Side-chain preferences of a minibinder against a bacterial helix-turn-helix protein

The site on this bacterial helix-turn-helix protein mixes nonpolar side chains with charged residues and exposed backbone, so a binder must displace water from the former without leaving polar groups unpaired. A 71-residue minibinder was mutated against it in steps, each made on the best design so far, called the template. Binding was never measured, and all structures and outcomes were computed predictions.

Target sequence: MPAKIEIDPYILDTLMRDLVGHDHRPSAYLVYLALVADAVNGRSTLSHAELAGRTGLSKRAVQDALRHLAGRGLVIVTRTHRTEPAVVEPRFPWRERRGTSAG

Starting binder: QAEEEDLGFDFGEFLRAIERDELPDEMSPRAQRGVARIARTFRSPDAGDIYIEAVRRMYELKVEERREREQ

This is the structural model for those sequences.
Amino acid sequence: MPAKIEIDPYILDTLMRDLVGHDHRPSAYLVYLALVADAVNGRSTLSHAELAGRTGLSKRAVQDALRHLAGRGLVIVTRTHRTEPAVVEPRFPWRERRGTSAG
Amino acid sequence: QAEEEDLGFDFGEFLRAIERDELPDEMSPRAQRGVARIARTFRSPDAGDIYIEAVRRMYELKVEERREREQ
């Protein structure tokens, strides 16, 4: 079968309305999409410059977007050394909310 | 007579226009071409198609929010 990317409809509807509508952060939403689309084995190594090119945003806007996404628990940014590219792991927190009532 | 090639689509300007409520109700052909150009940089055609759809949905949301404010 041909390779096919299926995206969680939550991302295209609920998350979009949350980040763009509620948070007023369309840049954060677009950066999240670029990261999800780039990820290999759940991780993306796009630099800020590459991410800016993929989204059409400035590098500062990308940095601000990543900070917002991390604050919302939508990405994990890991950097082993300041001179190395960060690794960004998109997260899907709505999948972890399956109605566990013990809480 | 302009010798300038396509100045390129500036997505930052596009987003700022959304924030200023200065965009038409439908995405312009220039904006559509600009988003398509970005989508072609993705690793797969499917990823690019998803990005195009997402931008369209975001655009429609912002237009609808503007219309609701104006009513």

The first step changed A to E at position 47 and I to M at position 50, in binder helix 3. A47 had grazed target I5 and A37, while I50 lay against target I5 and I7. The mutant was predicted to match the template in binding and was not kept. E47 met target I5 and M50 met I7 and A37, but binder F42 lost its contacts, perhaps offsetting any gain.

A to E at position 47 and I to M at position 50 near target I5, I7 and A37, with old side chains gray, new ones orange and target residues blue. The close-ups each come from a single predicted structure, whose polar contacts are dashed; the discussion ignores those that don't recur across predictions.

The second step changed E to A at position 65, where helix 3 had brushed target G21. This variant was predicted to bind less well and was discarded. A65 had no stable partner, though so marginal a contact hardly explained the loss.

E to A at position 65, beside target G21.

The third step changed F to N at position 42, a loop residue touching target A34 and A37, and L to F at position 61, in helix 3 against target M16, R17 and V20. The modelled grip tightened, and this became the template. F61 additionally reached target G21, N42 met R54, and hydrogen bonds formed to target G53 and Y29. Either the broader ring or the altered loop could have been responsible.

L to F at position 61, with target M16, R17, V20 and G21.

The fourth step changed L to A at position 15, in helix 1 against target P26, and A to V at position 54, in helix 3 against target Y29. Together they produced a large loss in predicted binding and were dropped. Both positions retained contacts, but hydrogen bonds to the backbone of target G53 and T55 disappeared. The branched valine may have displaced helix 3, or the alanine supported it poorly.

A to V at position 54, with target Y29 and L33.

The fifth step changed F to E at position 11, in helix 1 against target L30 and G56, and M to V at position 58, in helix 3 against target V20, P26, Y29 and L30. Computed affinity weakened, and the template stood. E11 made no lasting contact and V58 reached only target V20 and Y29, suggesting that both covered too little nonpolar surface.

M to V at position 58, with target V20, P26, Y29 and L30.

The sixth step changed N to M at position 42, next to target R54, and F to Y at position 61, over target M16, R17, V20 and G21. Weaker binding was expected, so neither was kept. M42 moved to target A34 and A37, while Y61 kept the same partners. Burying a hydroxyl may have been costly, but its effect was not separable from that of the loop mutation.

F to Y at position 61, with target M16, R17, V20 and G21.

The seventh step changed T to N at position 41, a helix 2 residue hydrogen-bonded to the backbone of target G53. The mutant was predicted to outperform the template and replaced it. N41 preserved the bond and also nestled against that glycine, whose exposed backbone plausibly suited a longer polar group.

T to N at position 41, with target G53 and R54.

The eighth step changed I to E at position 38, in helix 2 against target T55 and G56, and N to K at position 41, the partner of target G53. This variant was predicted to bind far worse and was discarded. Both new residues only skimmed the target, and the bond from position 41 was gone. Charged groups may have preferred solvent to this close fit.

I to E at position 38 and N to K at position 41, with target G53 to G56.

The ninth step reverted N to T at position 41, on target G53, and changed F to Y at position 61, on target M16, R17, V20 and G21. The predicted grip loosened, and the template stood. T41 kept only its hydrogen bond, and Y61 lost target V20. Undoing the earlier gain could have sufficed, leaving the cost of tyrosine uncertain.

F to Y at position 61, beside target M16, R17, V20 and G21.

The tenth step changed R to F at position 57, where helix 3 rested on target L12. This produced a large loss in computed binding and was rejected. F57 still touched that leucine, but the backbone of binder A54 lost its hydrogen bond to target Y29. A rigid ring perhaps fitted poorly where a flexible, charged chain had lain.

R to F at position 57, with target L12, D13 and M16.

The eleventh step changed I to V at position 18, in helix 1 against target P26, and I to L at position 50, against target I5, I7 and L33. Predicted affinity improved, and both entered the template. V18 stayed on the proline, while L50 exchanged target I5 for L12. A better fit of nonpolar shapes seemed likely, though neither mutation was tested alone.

────────

What to produce: Using the records above, restate word for word the lines from the one with "T to N at position 41, with" through the one with "I to E at position 38 and", both included.

Response:
T to N at position 41, with target G53 and R54.

The eighth step changed I to E at position 38, in helix 2 against target T55 and G56, and N to K at position 41, the partner of target G53. This variant was predicted to bind far worse and was discarded. Both new residues only skimmed the target, and the bond from position 41 was gone. Charged groups may have preferred solvent to this close fit.

I to E at position 38 and N to K at position 41, with target G53 to G56.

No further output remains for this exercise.